Kelloff Gary J, Sigman Caroline C
National Institutes of Health, National Cancer Institute, Division of Cancer Treatment and Diagnosis, Executive Plaza North Room 6058, 6130 Executive Boulevard, Rockville, Maryland 20852, USA.
Nat Rev Cancer. 2007 Jul;7(7):508-18. doi: 10.1038/nrc2154.
Despite significant interest from the research community and the population in general, drug approvals for cancer prevention and/or cancer risk reduction are few.
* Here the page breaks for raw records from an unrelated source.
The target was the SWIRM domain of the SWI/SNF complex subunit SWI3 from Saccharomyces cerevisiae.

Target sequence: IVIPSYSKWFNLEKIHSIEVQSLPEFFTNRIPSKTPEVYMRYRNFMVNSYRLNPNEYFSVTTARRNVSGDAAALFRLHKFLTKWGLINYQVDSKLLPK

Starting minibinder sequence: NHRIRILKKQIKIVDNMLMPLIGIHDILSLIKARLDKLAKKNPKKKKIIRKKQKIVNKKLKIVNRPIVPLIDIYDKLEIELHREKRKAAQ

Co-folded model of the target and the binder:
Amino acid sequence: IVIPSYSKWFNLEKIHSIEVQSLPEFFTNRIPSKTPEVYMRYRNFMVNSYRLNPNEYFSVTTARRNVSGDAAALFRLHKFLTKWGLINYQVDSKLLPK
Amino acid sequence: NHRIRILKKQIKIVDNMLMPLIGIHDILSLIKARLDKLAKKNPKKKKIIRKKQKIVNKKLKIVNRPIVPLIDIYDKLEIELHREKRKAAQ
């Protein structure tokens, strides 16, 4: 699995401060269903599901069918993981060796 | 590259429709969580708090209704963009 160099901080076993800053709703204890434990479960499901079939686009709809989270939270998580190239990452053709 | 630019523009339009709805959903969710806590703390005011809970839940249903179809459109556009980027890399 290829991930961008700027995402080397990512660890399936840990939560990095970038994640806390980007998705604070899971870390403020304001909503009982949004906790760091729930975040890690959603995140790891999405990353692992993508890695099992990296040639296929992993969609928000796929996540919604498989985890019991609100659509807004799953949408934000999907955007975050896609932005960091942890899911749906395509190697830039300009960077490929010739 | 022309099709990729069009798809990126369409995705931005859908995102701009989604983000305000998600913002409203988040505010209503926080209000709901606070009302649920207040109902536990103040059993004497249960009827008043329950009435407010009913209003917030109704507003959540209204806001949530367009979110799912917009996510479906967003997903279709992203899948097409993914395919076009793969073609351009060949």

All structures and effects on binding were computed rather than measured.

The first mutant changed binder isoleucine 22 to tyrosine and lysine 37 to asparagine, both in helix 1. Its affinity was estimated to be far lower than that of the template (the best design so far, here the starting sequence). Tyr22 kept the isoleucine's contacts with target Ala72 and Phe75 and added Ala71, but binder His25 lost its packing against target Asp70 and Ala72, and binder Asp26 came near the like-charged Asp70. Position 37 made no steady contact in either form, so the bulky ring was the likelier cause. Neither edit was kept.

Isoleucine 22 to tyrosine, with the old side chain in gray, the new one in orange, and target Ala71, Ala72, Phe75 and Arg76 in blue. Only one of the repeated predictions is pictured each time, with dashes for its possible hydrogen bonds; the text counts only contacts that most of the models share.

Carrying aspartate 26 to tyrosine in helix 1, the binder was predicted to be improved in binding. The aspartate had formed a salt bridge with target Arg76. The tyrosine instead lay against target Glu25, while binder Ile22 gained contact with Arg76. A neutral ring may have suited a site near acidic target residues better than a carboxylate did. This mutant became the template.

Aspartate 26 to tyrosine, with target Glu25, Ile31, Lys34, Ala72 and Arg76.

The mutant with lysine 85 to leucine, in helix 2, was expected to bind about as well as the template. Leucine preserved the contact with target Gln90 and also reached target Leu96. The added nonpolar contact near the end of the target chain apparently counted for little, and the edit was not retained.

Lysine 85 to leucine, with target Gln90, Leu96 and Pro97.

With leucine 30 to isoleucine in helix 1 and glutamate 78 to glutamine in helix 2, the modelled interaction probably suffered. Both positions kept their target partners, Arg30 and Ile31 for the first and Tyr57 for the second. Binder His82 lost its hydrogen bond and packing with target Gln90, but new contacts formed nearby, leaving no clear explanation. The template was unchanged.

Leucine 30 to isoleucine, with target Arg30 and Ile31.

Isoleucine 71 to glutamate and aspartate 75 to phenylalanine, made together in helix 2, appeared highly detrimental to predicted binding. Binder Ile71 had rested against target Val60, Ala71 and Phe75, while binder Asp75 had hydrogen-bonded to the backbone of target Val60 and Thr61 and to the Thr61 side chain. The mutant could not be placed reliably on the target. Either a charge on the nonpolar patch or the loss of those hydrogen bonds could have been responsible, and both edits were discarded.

This is due, in part, to the requirement that new cancer-preventive drugs must first be shown to be efficacious in reducing cancer incidence or mortality. Moreover, such drugs need to have proven safety for long-term administration. This process can be improved by focusing on precancer (intraepithelial neoplasia) to identify subjects at risk and prove efficacy in shorter, smaller trials as well as on detecting early markers of potential toxicities of chronic exposure to cancer-preventive drug regimens.
尽管研究界和普通民众对此兴趣浓厚,但用于癌症预防和/或降低癌症风险的药物获批情况却很少。部分原因在于,新的癌症预防药物必须首先证明在降低癌症发病率或死亡率方面有效。此外,此类药物需要证明长期服用的安全性。通过关注癌前病变(上皮内瘤变)以识别高危人群,并在规模较小的短期试验中证明疗效,以及检测长期接触癌症预防药物方案潜在毒性的早期标志物,可以改进这一过程。